Fees Earned or Paid in Cash
($)

Stock Awards
($)

Option Awards
($)

All Other Compensation
($)

Total
($)

Jeffrey S. Berg

143,959

0

413,366

0

557,325

H. Raymond Bingham

222,500

0

688,943

0

911,443

Michael J. Boskin

186,500

0

688,943

0

875,443

Bruce R. Chizen

179,193

0

654,495

0

833,688

George H. Conrades

105,764

0

413,366

0

519,130

Hector Garcia-Molina

137,223

0

413,366

0

550,589

Donald L. Lucas

196,500

0

826,731

0

1,023,231

Naomi O. Seligman

120,500

0

413,366

0

533,866

Director Compensation.  During fiscal year 2011, Oracle held 6 Board of Directors meetings.  Each director attended at least 75% of the aggregate number of meetings of the Board of Directors and meetings of the Board Committees on which he or she served.  Each non-employee director was paid an annual retainer of $52,500 plus additional fees for meeting attendance, committee membership, and committee chair positions.  Each non-employee director was also granted a base of stock options for 60,000 shares plus additional stock options for committee chair positions.  Directors who were also executives of Oracle were not paid separately for performance of their duties as director.

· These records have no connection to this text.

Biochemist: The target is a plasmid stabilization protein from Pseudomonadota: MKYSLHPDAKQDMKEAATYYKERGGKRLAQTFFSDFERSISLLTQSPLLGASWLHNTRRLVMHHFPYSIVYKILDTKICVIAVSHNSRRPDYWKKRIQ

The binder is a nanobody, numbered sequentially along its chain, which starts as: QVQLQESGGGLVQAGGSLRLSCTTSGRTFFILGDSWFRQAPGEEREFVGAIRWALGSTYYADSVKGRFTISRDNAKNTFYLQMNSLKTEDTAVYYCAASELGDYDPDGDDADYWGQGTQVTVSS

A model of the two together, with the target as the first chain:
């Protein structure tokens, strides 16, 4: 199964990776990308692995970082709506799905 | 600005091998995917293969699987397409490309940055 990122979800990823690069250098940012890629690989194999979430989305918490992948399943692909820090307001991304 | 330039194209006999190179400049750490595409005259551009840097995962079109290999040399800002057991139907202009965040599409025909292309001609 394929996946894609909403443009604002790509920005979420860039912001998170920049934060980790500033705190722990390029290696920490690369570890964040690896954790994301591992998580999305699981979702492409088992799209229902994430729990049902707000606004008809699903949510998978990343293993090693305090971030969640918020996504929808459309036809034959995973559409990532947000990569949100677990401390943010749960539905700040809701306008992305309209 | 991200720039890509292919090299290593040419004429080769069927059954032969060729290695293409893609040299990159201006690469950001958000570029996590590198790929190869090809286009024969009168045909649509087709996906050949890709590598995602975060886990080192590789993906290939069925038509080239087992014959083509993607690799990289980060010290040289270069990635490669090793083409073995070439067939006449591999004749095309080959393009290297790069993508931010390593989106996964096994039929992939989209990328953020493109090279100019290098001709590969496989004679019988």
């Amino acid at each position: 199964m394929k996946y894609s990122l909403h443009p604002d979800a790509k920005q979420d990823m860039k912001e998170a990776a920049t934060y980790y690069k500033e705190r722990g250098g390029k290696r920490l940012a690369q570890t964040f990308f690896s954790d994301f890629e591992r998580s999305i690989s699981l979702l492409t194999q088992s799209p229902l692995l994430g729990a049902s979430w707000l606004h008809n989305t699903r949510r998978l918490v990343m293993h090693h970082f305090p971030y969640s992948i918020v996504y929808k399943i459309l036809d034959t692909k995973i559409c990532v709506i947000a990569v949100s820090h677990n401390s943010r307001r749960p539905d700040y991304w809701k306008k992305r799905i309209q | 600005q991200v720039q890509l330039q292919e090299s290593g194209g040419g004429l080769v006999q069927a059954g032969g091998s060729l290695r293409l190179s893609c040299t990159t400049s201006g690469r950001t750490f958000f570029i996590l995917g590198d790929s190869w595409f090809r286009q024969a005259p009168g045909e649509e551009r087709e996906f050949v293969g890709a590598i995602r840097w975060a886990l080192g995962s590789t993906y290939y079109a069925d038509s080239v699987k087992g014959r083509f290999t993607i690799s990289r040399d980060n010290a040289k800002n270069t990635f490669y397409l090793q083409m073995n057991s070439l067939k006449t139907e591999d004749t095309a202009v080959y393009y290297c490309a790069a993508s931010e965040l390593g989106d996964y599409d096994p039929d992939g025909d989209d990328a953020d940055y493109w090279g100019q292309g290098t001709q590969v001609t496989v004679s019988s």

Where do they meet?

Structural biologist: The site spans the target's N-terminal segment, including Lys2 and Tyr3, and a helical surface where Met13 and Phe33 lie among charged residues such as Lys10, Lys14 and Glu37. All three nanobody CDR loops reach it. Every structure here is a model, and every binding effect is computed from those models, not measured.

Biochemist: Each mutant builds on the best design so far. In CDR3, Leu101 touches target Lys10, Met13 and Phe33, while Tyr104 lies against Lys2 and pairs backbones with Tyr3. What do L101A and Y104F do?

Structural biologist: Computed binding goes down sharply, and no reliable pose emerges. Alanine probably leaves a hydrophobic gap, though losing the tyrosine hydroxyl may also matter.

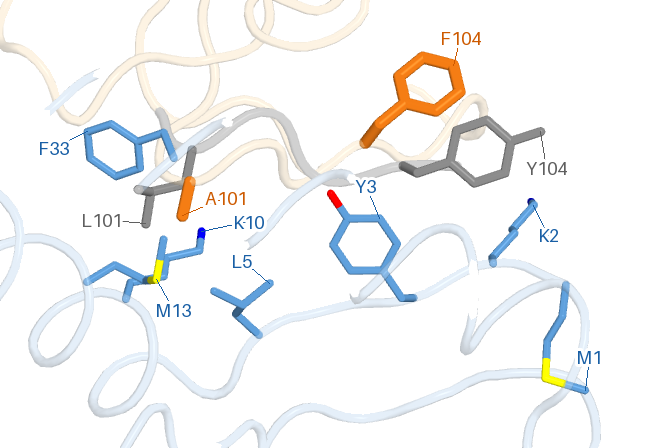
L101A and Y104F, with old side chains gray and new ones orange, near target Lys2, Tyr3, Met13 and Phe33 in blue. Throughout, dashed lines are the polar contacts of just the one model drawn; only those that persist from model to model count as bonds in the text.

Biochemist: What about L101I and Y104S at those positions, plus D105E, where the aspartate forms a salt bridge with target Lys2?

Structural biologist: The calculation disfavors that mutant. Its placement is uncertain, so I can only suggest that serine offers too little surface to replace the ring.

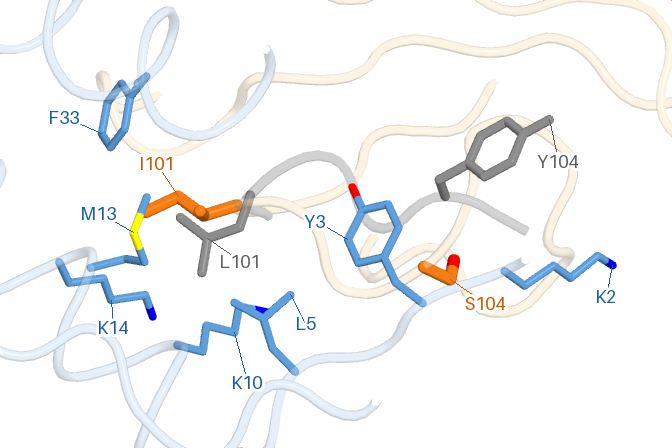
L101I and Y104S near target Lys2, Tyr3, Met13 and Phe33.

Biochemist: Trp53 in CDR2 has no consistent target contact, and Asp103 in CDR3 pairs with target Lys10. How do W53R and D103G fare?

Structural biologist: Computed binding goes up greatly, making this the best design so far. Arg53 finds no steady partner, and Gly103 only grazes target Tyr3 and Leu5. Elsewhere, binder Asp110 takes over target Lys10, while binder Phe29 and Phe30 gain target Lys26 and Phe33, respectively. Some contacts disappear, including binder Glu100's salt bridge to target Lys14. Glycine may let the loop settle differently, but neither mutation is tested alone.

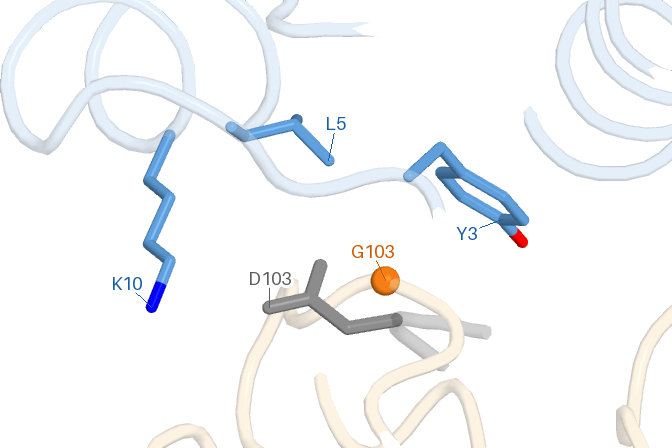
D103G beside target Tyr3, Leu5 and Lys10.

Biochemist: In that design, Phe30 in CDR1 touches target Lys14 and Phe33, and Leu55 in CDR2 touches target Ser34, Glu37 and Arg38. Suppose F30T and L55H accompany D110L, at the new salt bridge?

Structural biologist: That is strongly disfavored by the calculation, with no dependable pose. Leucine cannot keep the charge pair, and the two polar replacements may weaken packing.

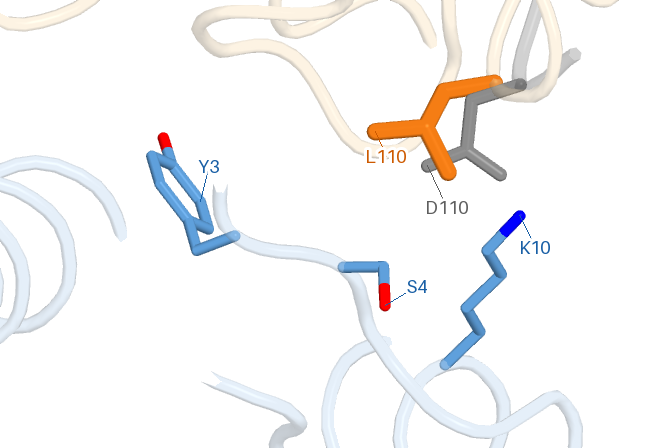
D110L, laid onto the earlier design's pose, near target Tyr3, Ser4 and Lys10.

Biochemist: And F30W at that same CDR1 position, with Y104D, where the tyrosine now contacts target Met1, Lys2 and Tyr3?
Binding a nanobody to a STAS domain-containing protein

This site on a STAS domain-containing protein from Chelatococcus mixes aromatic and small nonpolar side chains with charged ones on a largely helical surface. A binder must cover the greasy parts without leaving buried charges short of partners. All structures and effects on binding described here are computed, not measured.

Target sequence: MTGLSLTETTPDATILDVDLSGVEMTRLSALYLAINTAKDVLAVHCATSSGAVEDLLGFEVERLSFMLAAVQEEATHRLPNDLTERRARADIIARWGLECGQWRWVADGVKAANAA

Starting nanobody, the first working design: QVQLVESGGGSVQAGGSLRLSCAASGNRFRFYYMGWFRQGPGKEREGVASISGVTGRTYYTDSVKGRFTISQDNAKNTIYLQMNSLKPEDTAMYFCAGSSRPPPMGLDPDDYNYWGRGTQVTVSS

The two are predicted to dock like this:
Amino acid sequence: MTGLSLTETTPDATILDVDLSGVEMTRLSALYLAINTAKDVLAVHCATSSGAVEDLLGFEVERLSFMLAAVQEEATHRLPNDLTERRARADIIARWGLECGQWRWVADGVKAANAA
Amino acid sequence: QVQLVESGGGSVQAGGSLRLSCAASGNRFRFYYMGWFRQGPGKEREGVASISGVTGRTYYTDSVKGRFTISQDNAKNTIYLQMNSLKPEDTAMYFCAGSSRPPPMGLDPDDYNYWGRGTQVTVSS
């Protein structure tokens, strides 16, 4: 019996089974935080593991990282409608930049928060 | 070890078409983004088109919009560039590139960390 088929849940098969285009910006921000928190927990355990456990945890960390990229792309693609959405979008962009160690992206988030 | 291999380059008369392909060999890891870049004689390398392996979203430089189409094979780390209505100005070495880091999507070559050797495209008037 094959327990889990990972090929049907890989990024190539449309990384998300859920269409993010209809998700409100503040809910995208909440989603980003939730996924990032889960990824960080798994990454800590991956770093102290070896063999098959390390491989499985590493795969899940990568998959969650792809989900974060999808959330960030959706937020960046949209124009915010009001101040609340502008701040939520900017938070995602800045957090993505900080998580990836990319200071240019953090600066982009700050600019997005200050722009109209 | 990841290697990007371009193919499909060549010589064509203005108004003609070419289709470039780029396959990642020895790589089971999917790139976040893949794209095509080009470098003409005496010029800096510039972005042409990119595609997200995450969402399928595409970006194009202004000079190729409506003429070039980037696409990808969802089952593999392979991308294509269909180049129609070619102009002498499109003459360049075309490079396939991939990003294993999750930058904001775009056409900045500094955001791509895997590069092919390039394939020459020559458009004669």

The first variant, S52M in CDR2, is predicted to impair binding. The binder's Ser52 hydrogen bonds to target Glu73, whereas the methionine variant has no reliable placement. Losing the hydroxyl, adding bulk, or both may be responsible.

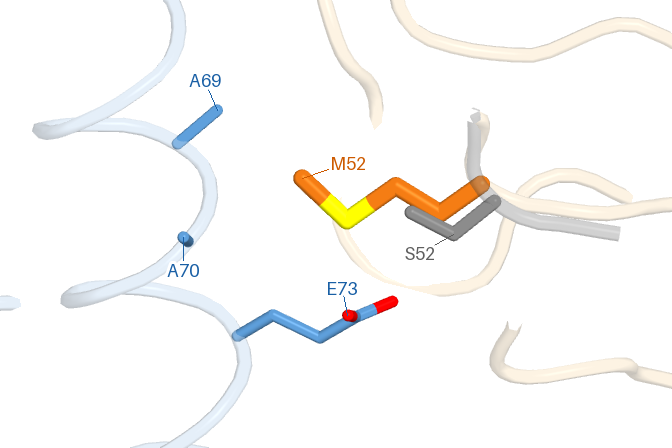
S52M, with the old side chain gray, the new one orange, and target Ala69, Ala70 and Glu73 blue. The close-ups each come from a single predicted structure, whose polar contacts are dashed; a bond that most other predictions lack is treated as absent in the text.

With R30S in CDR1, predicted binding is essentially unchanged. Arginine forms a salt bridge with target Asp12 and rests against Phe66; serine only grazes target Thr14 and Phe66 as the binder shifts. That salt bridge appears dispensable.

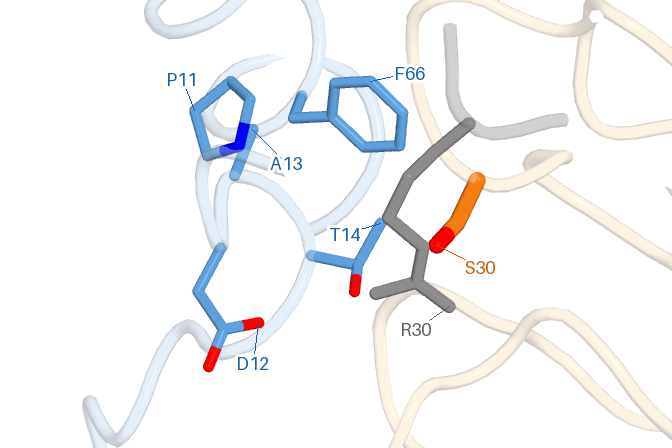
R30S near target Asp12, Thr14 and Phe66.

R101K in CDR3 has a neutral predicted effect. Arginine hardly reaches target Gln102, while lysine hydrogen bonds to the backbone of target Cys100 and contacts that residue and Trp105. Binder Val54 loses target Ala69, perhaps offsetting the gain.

Director Tenure.  Lawrence J. Ellison is a director and Chief Executive Officer for Oracle, he started at these positions in June 1977.  Mark V. Hurd is the newest member of the board, elected in September 2010.  Several directors also sit on other boards.  Mr. Bingham sits on the boards of General Atlantic LLC, Flextronics International, Spansion Inc., Dice Holdings, Inc., STMicroelectronics N.V., and Fusion-io, Inc.  Mr. Conrades sits on the boards of Harley-Davidson, Inc. and Ironwood Pharmaceuticals, Inc. 

CEO Compensation.  Mark V. Hurd, who currently serves as a director and president of Oracle earned $78,362,540 in total compensation in fiscal year 2011.  Mr. Hurd’s compensation included $698,106 in base salary, $68,349,000 in option grants, and $7,299,368 in incentive-based pay.  Mr. Ellison, the second highest paid officer, earned $ 77,556,015 in total compensation in fiscal year 2011.  Mr. Ellison’s compensation included $1 in base salary, $62,668,200 in option grants, $13,341,994 in incentive based pay, and $1,531,233 in security related expenses for Mr. Ellison’s residence.